Apr 15, 2007 05:32 PM
Rick McCullough
Alert Home Services - Denver, CO
Yes, by preparing your buyer then an Inspector can better serve your client and then they are not expecting a trouble free home,, but managable expenses that would be incurred, Especially 1st time buyers. Your Home Inspector should be able to help alleviate unfounded fears for the clients about costs of these repairs.  
Apr 15, 2007 06:25 PM
Donna Oehler
Realty Executives Platinum - Palmdale, CA
A.V. Foreclosure Specialist
Good information!
Apr 24, 2007 08:17 PM
Ben Blonder
Broker/Owner, Keller Williams - Fort Collins, CO
Buyers, Sellers, Investors!

You have to "pre-negotiate" with your short sale buyer.  You MUST tell them upfront everything that they need to know, especially when it comes to the Colorado Short Sale Addendum.  This form allows either the buyer or the seller to cancel the Contract to Buy and Sell Real Estate, anytime up until the seller has received WRITTEN notice of Short Sale Acceptance. 

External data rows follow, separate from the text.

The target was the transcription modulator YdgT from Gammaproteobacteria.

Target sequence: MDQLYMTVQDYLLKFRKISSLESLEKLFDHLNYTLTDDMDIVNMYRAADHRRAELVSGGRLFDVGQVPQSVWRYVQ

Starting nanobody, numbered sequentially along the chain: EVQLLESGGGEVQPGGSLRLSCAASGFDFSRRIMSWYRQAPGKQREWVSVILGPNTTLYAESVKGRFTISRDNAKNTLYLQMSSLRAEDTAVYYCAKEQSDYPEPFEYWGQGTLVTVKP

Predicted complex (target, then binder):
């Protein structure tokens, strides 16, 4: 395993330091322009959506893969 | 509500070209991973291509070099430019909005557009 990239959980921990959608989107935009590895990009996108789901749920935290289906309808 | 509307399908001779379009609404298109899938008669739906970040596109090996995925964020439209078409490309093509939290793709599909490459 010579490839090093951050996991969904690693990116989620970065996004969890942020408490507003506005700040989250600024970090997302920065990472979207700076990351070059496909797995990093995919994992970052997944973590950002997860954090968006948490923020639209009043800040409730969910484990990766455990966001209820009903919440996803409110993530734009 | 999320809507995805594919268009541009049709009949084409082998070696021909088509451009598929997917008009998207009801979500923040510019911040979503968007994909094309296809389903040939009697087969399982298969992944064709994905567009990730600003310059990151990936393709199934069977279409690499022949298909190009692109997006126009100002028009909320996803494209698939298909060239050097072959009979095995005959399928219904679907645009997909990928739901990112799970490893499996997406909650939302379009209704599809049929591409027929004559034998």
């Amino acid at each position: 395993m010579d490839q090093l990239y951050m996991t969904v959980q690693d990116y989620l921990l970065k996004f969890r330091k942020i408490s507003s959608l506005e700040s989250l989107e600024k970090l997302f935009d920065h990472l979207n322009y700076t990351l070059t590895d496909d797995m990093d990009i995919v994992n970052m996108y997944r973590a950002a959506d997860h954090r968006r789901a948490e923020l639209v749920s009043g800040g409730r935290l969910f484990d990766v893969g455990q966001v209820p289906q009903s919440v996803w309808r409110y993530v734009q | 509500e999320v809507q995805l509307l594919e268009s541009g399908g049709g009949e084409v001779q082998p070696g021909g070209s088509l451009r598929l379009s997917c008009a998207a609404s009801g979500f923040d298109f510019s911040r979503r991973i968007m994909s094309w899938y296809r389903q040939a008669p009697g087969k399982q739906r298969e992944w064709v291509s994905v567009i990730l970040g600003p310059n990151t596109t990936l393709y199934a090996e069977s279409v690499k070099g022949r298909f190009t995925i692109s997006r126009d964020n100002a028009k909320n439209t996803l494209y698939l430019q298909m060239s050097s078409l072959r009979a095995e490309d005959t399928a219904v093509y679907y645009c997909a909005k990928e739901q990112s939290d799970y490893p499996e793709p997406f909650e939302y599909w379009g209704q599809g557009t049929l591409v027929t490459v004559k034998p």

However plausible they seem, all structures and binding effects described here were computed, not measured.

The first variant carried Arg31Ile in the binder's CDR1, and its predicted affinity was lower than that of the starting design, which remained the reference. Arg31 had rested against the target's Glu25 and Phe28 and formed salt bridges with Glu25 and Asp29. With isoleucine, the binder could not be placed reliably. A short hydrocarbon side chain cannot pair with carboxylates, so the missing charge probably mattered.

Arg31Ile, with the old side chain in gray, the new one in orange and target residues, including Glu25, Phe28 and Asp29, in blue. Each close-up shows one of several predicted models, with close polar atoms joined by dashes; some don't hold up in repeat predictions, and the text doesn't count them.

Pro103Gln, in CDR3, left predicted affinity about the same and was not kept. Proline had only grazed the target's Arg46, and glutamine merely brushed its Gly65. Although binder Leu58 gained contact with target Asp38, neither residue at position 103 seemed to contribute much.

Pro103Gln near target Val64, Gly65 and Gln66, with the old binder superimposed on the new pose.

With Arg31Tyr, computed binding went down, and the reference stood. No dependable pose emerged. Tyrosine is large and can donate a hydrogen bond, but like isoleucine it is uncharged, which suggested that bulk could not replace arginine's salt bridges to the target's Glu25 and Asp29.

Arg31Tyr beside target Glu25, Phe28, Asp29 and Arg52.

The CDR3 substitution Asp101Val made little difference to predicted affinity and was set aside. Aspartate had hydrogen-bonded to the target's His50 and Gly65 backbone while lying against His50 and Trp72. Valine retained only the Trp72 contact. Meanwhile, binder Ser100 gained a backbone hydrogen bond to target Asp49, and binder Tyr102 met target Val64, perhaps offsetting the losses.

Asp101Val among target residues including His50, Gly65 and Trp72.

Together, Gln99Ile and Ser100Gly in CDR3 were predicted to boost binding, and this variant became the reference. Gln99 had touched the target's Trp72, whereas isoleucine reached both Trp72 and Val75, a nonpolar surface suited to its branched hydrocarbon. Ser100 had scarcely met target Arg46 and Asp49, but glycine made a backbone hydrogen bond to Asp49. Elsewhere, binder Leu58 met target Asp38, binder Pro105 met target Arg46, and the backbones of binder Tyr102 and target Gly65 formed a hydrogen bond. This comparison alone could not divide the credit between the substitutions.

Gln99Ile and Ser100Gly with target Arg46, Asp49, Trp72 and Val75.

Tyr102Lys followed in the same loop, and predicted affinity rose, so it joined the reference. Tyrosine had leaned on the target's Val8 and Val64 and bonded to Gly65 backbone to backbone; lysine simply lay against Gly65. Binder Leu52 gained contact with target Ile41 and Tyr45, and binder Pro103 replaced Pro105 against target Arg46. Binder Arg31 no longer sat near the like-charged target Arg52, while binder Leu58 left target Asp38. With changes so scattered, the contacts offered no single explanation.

This gives the seller the option to cancel a lower contract if a higher one comes in (the idea being that the seller needs the strongest offer they can get, to minimize their tax consequences if its an investment property, or just to increase the odds that the deal will get accepted by the bank because the higher offer nets the bank more money).  The Short Sale Addendum also allows a buyer to have a contract on a short sale and continue to shop around while waiting for their short sale to get accepted, so they are not tied to it, and if they find something else they like before the actual Short Sale Acceptance occurs, they can cancel their contract.

DO NOT GIVE EARNEST MONEY until the Short Sale Acceptance occurs!  In fact, if you havent noticed, I keep capitalizing Short Sale Acceptance.  This is because I ALWAYS define that date, SSA, in additional provisions, and then I make most of the dates in the contract a certain amount of days from SSA.  For instance, earnest money deadline would usually be 3 days from SSA.  Inspection (NEVER HAVE YOUR BUYER GET INSPECTION BEFORE SSA), usually 10 days from SSA.  Etc etc etc.  I highly recommend defining SSA in the additional provisions section.  If you want me to post the "legal language" to use, let me know and I will post it.